**WORK ITEM**
Up to and including the line with "Co-folded model of", return every line from the start of the entries below exactly.

**TASK INPUT**
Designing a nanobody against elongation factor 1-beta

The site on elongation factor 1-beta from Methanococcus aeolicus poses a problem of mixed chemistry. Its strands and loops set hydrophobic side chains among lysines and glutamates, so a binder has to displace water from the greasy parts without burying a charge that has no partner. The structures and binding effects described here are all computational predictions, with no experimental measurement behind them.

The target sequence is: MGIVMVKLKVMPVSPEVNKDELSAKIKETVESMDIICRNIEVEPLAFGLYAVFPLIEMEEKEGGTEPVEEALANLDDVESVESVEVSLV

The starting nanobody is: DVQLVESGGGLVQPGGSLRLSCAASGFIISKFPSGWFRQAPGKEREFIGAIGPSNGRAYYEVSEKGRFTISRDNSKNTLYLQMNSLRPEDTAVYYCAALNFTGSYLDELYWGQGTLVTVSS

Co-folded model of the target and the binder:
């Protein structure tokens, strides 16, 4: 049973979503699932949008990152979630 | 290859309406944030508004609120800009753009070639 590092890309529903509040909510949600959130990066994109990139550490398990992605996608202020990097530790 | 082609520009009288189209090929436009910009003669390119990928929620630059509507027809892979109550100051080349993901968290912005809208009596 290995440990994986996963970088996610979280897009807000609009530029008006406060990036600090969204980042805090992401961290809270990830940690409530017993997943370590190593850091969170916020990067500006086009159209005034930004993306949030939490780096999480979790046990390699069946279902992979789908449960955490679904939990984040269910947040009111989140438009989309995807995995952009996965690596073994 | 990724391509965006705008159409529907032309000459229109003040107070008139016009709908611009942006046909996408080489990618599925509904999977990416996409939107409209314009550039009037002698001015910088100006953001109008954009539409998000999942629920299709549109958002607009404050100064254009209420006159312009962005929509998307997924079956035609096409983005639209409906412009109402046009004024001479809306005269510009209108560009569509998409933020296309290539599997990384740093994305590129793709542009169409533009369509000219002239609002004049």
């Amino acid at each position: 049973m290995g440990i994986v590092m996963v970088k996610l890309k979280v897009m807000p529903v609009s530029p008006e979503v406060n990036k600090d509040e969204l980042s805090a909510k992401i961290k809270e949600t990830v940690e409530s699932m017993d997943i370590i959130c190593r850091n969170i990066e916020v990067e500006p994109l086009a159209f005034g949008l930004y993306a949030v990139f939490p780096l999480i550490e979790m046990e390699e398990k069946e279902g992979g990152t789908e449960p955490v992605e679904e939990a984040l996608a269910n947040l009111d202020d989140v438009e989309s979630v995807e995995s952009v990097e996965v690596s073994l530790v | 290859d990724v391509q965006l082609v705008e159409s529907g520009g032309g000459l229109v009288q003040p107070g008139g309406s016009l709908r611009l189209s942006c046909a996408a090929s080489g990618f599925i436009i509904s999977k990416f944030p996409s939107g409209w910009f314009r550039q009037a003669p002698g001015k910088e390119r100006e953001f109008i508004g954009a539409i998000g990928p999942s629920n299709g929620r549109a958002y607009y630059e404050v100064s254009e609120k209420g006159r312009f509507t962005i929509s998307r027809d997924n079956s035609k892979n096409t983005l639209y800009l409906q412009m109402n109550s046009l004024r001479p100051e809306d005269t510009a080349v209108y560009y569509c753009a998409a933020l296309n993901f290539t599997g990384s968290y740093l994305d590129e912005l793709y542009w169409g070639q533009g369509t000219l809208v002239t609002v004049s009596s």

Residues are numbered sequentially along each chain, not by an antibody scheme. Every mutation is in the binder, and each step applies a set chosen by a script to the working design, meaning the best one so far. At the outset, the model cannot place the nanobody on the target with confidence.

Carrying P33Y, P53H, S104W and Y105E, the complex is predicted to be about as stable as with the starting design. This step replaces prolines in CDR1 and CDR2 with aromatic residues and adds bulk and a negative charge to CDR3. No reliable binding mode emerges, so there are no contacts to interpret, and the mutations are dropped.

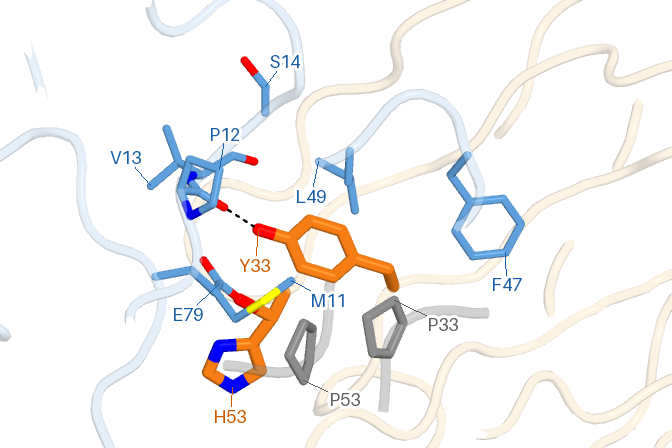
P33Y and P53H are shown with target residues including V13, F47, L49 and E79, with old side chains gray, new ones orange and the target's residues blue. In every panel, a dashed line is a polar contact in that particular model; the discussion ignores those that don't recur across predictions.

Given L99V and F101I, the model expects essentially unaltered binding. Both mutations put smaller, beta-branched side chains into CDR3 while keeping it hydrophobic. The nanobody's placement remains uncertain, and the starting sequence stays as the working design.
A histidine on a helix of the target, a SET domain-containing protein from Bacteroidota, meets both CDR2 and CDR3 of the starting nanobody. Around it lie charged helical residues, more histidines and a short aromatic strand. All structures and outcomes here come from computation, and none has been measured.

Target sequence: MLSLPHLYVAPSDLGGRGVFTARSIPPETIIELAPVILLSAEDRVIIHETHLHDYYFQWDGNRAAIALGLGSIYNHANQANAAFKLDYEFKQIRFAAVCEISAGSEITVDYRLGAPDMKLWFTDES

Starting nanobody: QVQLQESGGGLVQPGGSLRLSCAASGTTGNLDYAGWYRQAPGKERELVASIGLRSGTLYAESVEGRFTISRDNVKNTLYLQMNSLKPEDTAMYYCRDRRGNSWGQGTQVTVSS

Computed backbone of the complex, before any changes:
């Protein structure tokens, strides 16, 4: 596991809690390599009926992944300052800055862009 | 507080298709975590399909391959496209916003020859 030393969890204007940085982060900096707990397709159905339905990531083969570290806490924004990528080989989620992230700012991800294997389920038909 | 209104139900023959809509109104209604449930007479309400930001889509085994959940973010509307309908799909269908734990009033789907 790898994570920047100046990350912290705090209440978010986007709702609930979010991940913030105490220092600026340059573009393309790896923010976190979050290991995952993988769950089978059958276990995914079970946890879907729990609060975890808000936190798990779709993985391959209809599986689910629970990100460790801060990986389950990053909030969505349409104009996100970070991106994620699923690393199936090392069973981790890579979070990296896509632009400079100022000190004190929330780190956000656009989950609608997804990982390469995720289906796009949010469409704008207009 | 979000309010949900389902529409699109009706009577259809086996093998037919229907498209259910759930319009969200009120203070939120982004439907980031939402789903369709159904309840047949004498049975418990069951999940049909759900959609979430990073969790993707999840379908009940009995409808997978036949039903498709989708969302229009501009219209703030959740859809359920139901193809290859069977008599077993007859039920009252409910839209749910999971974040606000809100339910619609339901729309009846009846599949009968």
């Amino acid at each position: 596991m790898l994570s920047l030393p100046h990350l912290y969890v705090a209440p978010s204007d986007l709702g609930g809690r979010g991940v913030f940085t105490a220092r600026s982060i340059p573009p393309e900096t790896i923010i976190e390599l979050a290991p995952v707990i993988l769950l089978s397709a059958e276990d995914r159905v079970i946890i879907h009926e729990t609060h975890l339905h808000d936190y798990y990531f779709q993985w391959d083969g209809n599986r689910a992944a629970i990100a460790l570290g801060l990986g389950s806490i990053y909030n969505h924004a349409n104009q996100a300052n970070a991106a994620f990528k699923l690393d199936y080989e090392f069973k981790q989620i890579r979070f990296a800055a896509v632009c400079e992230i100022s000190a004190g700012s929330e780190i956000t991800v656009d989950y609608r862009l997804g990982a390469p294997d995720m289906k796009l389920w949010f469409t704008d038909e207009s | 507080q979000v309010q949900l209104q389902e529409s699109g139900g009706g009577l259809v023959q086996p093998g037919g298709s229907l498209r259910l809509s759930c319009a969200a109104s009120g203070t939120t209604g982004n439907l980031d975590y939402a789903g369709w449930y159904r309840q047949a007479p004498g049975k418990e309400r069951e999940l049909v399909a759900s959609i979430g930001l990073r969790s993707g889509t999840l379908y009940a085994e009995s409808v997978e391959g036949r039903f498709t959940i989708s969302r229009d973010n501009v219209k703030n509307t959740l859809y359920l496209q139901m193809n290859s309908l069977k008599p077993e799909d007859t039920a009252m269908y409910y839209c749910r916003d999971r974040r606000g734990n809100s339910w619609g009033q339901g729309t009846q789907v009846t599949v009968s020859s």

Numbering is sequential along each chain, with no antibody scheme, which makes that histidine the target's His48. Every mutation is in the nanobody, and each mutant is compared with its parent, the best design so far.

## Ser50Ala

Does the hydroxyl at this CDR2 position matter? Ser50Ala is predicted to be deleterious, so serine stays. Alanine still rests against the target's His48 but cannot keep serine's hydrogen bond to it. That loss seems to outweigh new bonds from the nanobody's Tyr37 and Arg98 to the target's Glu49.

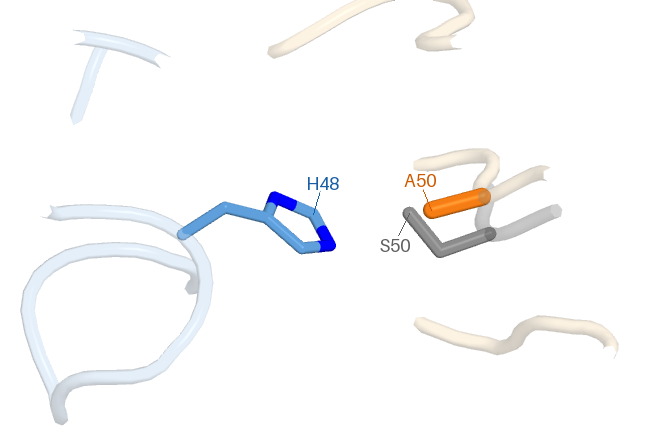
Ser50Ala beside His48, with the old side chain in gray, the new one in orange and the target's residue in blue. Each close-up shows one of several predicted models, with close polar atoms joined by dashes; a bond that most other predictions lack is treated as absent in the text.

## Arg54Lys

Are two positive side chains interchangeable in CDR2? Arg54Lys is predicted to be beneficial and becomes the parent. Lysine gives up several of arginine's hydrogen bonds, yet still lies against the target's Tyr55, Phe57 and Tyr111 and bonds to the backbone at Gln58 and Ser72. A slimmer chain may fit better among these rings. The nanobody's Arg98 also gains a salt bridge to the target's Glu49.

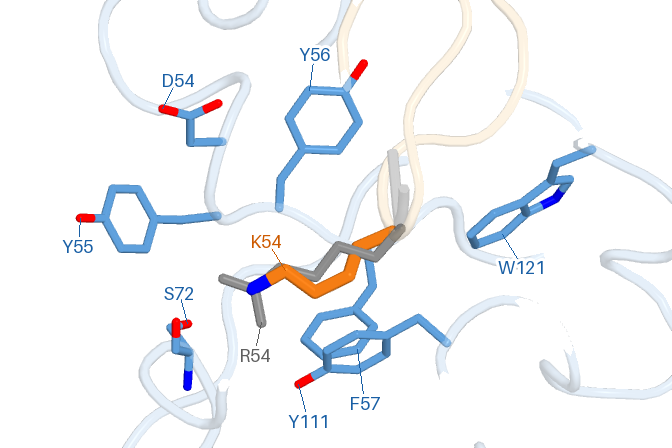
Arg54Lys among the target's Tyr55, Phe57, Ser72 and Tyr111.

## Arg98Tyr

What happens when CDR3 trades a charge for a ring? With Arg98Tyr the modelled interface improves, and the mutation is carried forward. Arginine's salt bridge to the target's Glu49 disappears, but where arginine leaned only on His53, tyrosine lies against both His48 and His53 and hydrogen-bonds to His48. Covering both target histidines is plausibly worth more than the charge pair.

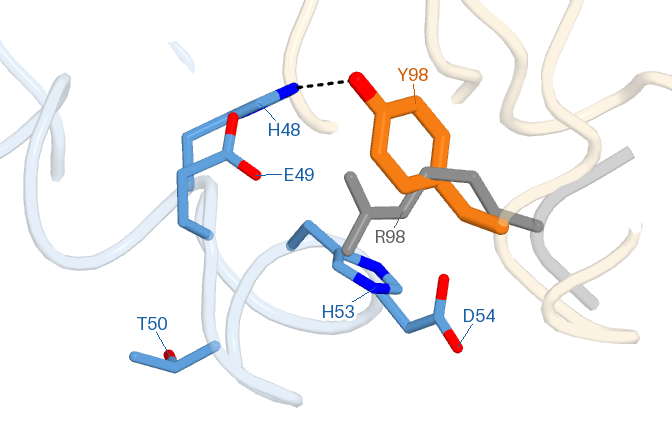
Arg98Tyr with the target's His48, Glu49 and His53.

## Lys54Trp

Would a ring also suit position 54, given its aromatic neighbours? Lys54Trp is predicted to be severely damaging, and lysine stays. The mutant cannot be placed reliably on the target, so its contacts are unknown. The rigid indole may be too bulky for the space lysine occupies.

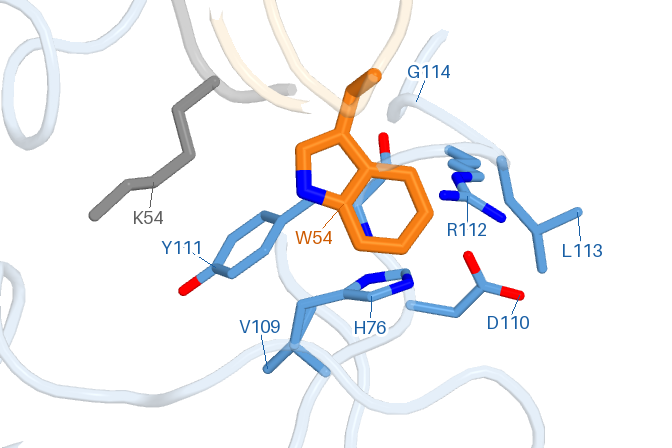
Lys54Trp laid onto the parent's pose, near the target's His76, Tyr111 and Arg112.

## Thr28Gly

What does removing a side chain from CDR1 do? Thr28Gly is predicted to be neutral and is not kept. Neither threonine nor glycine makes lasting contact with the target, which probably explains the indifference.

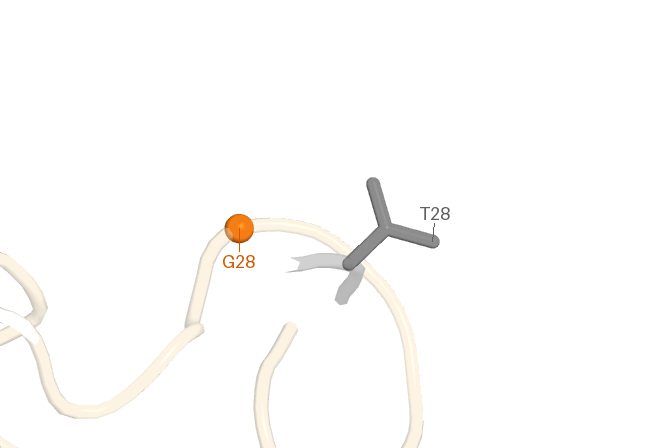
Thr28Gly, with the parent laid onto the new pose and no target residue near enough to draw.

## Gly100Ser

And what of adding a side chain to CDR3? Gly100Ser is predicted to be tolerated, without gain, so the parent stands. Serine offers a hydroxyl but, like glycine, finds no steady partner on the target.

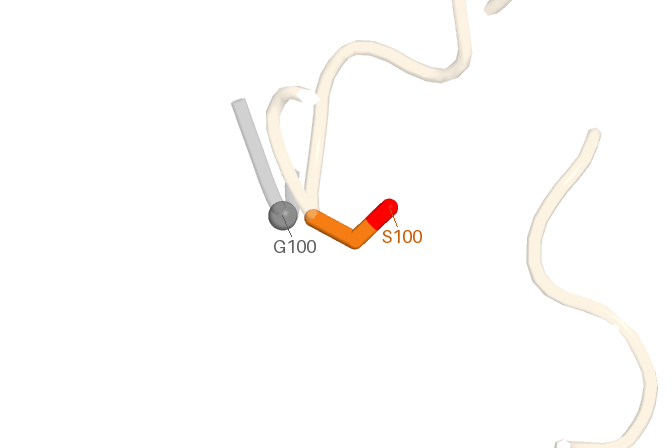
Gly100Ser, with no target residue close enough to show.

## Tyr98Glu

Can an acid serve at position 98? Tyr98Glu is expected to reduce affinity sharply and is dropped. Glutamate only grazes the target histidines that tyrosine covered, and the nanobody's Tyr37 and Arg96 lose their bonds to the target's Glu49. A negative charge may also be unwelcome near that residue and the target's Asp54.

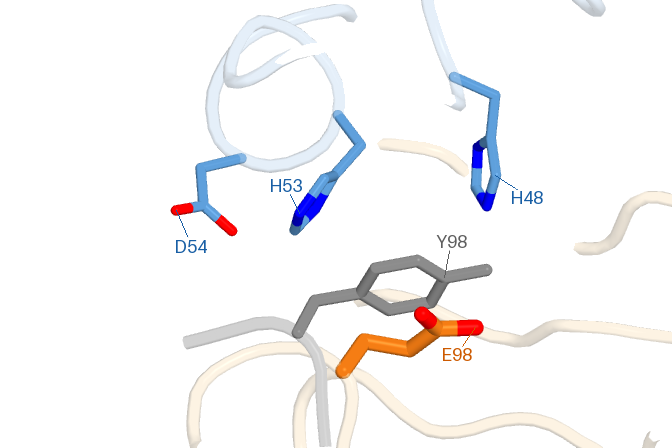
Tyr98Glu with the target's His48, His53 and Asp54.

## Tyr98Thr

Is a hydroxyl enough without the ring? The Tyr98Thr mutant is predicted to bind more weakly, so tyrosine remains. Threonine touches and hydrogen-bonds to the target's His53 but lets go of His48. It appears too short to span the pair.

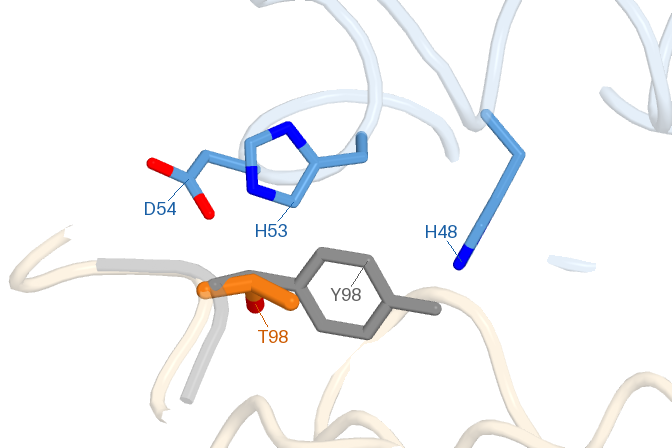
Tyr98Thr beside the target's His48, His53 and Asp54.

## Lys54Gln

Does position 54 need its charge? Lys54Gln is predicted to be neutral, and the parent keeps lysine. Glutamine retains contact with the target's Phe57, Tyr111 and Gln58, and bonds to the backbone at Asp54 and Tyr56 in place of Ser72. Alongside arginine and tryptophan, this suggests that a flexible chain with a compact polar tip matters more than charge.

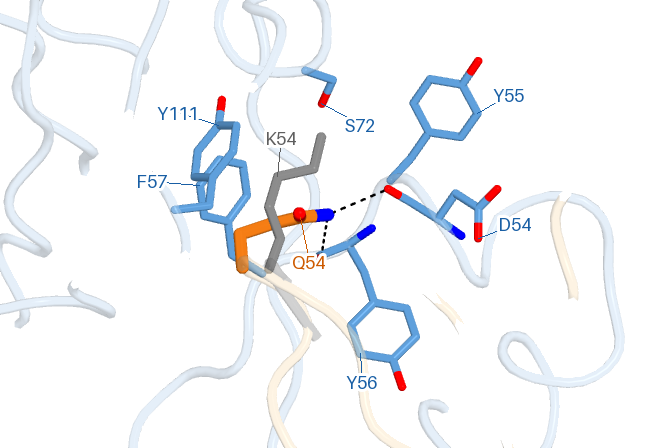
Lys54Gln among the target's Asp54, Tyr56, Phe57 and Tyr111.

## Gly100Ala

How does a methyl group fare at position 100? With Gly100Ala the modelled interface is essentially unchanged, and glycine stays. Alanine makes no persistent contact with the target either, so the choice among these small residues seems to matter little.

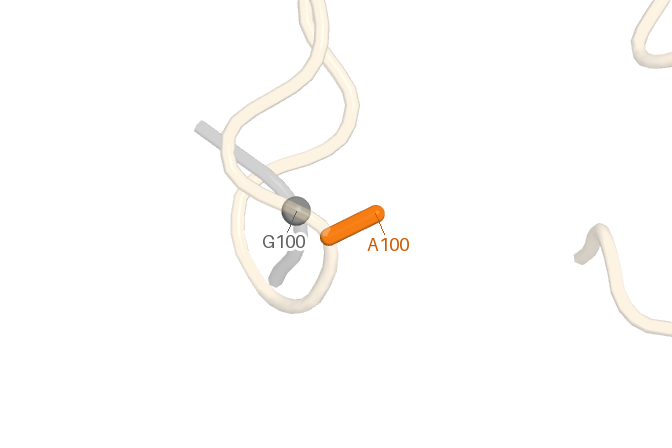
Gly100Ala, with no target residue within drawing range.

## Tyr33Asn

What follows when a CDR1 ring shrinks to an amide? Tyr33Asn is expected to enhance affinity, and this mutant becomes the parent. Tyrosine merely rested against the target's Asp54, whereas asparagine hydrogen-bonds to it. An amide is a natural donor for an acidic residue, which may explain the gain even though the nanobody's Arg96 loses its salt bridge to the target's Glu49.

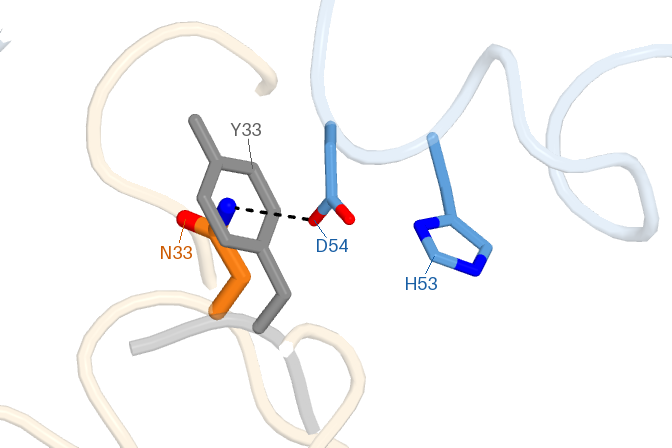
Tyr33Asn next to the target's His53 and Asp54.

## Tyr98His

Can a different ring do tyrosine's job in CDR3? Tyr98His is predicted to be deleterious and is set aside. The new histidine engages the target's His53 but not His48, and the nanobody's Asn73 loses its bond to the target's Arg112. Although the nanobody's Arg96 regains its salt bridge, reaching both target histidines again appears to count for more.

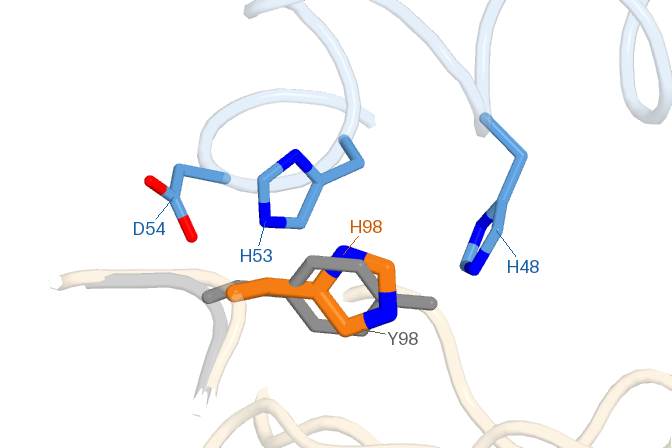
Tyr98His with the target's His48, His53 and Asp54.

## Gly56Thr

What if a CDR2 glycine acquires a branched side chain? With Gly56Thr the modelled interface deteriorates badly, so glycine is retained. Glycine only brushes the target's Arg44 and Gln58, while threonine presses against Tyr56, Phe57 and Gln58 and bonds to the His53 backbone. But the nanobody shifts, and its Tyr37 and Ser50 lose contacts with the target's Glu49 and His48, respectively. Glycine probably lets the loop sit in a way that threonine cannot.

**REPLY TO THE EXERCISE**
Designing a nanobody against elongation factor 1-beta

The site on elongation factor 1-beta from Methanococcus aeolicus poses a problem of mixed chemistry. Its strands and loops set hydrophobic side chains among lysines and glutamates, so a binder has to displace water from the greasy parts without burying a charge that has no partner. The structures and binding effects described here are all computational predictions, with no experimental measurement behind them.

The target sequence is: MGIVMVKLKVMPVSPEVNKDELSAKIKETVESMDIICRNIEVEPLAFGLYAVFPLIEMEEKEGGTEPVEEALANLDDVESVESVEVSLV

The starting nanobody is: DVQLVESGGGLVQPGGSLRLSCAASGFIISKFPSGWFRQAPGKEREFIGAIGPSNGRAYYEVSEKGRFTISRDNSKNTLYLQMNSLRPEDTAVYYCAALNFTGSYLDELYWGQGTLVTVSS

Co-folded model of the target and the binder:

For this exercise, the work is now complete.